What you have to do: Produce an exact copy of the lines from the line that contains "User: Would V30I help or hurt?" to the end of the listing below.

Exercise materials:
■ ■ ■ ■ ■

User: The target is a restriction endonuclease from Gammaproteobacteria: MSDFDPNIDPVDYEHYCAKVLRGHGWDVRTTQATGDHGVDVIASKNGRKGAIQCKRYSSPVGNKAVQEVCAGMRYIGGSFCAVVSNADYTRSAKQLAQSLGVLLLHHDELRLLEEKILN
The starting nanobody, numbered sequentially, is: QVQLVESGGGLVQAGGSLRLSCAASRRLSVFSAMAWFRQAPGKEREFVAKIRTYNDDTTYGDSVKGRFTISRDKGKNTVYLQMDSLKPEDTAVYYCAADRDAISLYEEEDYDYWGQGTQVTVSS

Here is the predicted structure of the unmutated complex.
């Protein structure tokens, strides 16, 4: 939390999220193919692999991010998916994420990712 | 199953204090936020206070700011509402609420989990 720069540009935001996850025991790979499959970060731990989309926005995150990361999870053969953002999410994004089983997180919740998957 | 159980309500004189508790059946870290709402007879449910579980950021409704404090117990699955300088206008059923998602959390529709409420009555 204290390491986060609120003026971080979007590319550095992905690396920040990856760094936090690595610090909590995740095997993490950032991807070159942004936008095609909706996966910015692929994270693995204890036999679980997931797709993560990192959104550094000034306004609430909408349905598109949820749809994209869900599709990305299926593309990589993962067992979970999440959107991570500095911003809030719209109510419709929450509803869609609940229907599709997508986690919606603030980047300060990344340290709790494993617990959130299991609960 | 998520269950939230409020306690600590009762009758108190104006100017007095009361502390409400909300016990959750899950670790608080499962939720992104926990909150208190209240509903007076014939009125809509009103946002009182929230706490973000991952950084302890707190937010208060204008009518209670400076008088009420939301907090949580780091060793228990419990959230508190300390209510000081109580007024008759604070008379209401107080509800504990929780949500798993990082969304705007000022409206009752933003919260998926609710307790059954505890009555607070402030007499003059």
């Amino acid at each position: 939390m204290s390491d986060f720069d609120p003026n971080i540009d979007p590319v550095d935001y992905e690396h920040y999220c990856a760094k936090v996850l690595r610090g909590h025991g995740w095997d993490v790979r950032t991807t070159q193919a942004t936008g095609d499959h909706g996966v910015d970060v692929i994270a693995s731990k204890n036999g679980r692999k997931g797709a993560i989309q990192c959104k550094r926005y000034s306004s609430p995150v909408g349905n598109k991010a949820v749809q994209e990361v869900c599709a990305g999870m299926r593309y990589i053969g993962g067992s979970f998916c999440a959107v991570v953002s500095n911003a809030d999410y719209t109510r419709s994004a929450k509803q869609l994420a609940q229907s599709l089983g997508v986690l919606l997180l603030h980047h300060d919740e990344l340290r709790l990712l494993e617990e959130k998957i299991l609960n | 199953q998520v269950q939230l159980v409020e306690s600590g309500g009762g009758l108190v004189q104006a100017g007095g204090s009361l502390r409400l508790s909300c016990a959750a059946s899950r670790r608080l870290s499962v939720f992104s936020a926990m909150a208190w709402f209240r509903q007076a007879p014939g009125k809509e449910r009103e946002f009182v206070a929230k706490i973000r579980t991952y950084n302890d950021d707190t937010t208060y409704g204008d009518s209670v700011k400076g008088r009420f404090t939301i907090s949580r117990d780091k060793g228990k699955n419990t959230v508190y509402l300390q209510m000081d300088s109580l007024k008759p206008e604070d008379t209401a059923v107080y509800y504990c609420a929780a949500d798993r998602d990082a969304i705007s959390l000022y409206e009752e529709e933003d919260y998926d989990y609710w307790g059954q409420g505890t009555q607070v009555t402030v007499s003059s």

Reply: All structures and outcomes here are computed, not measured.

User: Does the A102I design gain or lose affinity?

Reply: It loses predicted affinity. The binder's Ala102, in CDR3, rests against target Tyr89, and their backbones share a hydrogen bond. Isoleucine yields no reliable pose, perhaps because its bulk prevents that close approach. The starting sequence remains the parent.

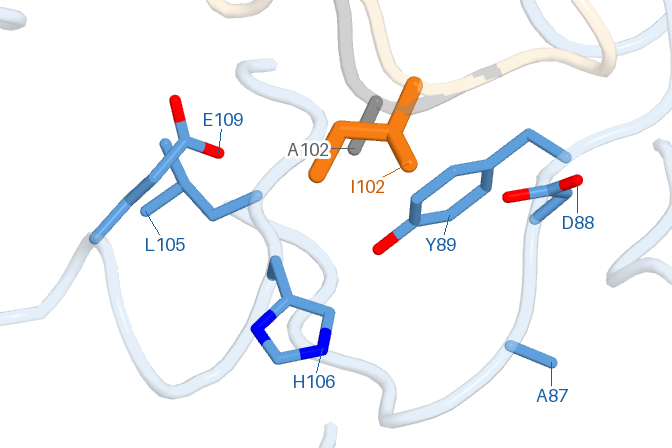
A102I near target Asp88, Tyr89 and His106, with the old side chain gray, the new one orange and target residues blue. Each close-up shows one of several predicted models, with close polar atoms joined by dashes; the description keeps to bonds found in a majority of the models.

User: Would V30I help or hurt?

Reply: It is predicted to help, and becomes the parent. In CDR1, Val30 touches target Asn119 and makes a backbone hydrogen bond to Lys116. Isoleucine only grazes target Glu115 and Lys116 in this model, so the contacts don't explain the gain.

■ ■ ■ ■ ■

Finished task:
User: Would V30I help or hurt?

Reply: It is predicted to help, and becomes the parent. In CDR1, Val30 touches target Asn119 and makes a backbone hydrogen bond to Lys116. Isoleucine only grazes target Glu115 and Lys116 in this model, so the contacts don't explain the gain.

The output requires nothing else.